* [Task requirements] The expected output is each line below containing "that", copied in full.

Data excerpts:

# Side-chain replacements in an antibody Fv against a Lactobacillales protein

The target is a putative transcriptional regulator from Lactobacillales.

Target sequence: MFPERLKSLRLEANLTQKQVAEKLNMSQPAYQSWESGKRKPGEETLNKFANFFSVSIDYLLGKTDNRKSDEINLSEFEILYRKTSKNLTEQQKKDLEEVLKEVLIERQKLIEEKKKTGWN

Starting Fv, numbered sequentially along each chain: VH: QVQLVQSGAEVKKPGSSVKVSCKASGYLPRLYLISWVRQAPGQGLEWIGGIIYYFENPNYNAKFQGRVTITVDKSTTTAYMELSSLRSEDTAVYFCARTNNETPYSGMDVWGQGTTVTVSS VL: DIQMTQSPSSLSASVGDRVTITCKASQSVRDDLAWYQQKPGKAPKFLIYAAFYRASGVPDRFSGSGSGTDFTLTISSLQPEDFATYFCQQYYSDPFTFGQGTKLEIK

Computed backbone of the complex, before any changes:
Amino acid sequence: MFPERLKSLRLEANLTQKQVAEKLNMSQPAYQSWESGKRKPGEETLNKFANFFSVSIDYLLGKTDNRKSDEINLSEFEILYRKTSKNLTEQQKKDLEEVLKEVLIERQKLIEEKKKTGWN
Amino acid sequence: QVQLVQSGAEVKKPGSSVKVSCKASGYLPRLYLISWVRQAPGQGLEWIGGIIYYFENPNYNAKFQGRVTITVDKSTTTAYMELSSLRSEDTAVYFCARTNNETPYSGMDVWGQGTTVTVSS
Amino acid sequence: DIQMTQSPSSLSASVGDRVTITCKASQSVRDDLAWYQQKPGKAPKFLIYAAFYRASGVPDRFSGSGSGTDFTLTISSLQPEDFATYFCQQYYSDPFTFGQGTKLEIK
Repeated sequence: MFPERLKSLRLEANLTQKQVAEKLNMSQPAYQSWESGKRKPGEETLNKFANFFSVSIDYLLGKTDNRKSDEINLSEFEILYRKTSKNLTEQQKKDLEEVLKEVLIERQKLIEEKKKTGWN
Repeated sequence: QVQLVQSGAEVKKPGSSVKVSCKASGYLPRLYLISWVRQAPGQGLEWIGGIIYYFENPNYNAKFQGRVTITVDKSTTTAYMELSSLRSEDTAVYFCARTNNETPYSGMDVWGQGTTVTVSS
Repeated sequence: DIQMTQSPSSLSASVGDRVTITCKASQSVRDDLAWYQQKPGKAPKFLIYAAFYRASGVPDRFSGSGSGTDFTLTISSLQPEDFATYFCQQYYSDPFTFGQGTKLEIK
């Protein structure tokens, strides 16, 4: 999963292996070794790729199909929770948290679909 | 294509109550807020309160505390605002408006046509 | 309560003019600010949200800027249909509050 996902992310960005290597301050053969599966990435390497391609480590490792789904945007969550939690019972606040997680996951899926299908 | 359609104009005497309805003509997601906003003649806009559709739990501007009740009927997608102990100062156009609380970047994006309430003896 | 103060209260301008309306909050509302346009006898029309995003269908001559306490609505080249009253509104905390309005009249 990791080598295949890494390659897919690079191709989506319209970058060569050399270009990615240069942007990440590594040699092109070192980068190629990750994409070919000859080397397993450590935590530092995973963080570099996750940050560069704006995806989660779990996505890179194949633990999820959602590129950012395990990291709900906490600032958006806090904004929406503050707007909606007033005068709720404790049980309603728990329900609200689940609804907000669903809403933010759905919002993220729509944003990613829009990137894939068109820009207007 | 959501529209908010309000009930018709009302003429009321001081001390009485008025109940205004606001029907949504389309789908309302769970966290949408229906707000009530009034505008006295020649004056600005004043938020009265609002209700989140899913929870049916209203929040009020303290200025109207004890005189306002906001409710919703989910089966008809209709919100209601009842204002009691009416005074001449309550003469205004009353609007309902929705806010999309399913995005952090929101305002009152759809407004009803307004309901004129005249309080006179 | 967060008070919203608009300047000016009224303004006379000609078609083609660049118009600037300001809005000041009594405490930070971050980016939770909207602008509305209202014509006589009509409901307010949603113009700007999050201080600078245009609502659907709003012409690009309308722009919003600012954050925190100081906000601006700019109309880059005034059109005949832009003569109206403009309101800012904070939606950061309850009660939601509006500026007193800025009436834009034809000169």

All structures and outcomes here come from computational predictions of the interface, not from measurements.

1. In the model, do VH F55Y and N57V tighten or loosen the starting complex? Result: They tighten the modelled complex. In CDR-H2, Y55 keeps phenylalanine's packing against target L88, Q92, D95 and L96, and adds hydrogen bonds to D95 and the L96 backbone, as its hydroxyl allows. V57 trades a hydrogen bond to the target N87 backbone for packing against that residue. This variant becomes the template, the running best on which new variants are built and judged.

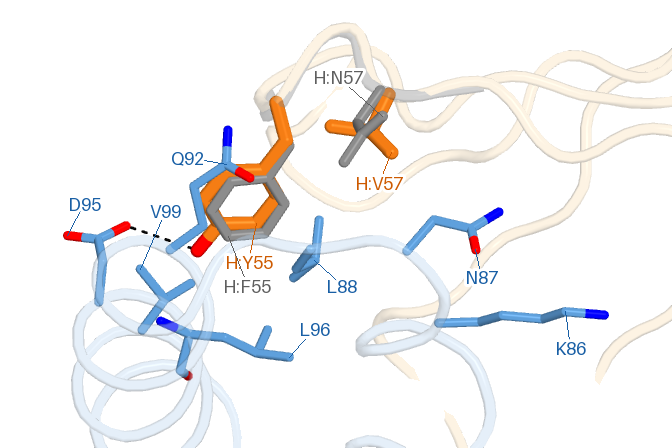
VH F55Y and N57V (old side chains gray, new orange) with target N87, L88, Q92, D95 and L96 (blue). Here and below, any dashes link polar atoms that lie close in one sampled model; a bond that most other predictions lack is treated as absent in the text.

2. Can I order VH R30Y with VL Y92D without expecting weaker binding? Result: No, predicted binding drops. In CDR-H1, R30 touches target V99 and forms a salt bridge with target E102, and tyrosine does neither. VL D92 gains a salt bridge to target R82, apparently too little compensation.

* [Problem solution]
1. In the model, do VH F55Y and N57V tighten or loosen the starting complex? Result: They tighten the modelled complex. In CDR-H2, Y55 keeps phenylalanine's packing against target L88, Q92, D95 and L96, and adds hydrogen bonds to D95 and the L96 backbone, as its hydroxyl allows. V57 trades a hydrogen bond to the target N87 backbone for packing against that residue. This variant becomes the template, the running best on which new variants are built and judged.
VH F55Y and N57V (old side chains gray, new orange) with target N87, L88, Q92, D95 and L96 (blue). Here and below, any dashes link polar atoms that lie close in one sampled model; a bond that most other predictions lack is treated as absent in the text.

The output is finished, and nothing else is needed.